Profiling of intact glycopeptides at scale from complex biological mixtures (glycoproteomics) remains a considerable analytical challenge and a frontier in proteomics. It is recognised that the lack of efficient search engines tailored to the unique challenges associated with large-scale glycopeptide analysis continues to hinder the rapid expansion and democratisation of glycoproteomics technologies beyond specialist laboratories. Excitingly, the field has seen the development of many innovative bioinformatic tools over the past decade that promises to streamline and semi-automate the glycopeptide identification process based on high content tandem mass spectrometry data.
Conducted through the HUPO B/D-HPP – Human Glycoproteomics Initiative (HGI), this community-driven 1st HGI study brought together field-leading developers and expert users of glycoproteomics software to evaluate the performance of informatics solutions for system-wide glycopeptide mass spectrometric analysis . In total, 25 teams from 11 countries across five continents signed up for the challenge out of which 22 teams (~90%) completed the study.
The study design including the sample type, preparation and data collection method was carefully chosen to mimic conditions typically encountered in glycoproteomics analysis while also aiming to accommodate most available informatic solutions and to appeal to users in the field. All teams were asked to identify intact N- and O-glycopeptides from two shared high-resolution LC-MS/MS data files (Data file A and B) of N- and O-glycopeptides from human serum proteins (LC-MS/MS data kindly provided by Drs Rosa Viner and Sergei Snovida, Thermo Fisher Scientific) and report back their identifications and their search strategies in a comprehensive and standardised reporting template.
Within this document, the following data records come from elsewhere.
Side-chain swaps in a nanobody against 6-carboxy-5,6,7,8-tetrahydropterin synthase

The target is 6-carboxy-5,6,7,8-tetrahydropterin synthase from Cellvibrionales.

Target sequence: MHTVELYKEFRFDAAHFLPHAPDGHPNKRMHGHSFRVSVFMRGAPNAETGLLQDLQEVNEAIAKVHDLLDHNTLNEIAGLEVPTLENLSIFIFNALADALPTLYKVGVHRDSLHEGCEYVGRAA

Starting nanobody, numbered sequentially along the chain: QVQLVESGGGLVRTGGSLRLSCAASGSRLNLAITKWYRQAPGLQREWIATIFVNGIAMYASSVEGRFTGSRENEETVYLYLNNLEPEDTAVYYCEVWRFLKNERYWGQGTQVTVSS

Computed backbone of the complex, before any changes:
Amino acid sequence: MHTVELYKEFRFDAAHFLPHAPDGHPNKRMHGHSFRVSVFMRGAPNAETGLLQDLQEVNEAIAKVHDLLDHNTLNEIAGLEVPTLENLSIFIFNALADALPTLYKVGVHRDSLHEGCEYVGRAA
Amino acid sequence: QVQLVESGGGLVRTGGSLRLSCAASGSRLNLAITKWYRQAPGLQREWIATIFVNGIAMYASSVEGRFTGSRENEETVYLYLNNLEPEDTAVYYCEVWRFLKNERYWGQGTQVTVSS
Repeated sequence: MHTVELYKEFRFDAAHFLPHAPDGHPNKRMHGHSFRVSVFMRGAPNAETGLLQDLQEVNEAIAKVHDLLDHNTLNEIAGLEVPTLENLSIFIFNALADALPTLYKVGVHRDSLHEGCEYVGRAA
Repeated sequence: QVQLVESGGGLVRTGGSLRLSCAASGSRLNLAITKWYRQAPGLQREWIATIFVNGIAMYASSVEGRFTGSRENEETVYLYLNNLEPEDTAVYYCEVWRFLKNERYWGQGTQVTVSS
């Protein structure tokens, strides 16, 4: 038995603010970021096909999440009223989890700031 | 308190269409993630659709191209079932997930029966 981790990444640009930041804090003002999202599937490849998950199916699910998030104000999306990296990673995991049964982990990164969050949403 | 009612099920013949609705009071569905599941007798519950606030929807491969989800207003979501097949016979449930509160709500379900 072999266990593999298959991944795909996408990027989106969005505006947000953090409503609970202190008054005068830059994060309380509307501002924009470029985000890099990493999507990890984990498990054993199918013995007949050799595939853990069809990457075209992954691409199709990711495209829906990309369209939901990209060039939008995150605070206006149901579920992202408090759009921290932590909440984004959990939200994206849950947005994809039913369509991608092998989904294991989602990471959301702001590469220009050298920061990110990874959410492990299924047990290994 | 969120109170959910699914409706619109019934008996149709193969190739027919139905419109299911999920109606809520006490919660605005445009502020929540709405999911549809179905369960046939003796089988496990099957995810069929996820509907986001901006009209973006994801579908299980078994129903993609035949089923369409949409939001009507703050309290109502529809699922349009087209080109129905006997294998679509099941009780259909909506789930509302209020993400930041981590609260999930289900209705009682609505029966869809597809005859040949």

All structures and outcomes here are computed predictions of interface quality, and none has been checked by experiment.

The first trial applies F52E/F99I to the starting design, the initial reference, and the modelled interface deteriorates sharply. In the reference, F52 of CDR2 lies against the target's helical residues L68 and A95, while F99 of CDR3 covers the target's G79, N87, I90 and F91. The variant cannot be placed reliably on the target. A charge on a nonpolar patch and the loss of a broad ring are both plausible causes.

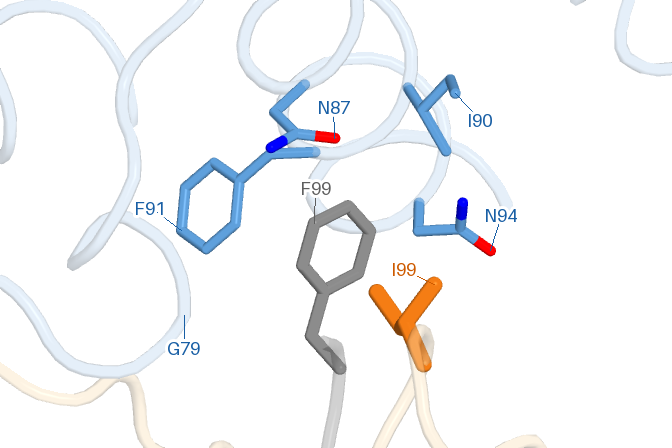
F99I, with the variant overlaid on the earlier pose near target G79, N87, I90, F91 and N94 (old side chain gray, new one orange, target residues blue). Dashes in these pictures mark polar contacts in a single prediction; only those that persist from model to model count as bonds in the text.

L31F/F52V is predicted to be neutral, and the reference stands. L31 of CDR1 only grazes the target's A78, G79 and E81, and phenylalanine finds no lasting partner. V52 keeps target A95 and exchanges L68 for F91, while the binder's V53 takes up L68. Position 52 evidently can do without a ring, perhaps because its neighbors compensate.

Completed reports were thoroughly checked by the study organisers for compliance to the study guidelines to enable a fair comparison between teams.
In short, we conclude from this study that diverse software for comprehensive glycopeptide data analysis exist, point to several high-performance search strategies, and specify key variables that may guide future software developments and assist informatics decision-making in glycoproteomics data analysis. While informatics challenges undoubtedly still exist in glycoproteomics, our study interestingly highlights that several computational tools, some already demonstrating high performance, others considerable potential, are available to the community.
1st HGI Study committee:
Dr. Morten Thaysen-Andersen, Macquarie University, Australia (Chair)
Prof Nicki Packer, Macquarie University and Griffith University, Australia
A/Prof. Daniel Kolarich , Griffith University, Australia
Announcements & upcoming events
Future HGI studies
Follow-up efforts seeking to compare the performance of the most recent glycoproteomics software upgrades and informatics solutions not included in the 1st HGI study are being drafted within the next study of the Human Glycoproteomics Initiative. Studies addressing key challenges relating to glycopeptide data acquisition are also planned. Community-wide calls for participation in these studies will be made soon.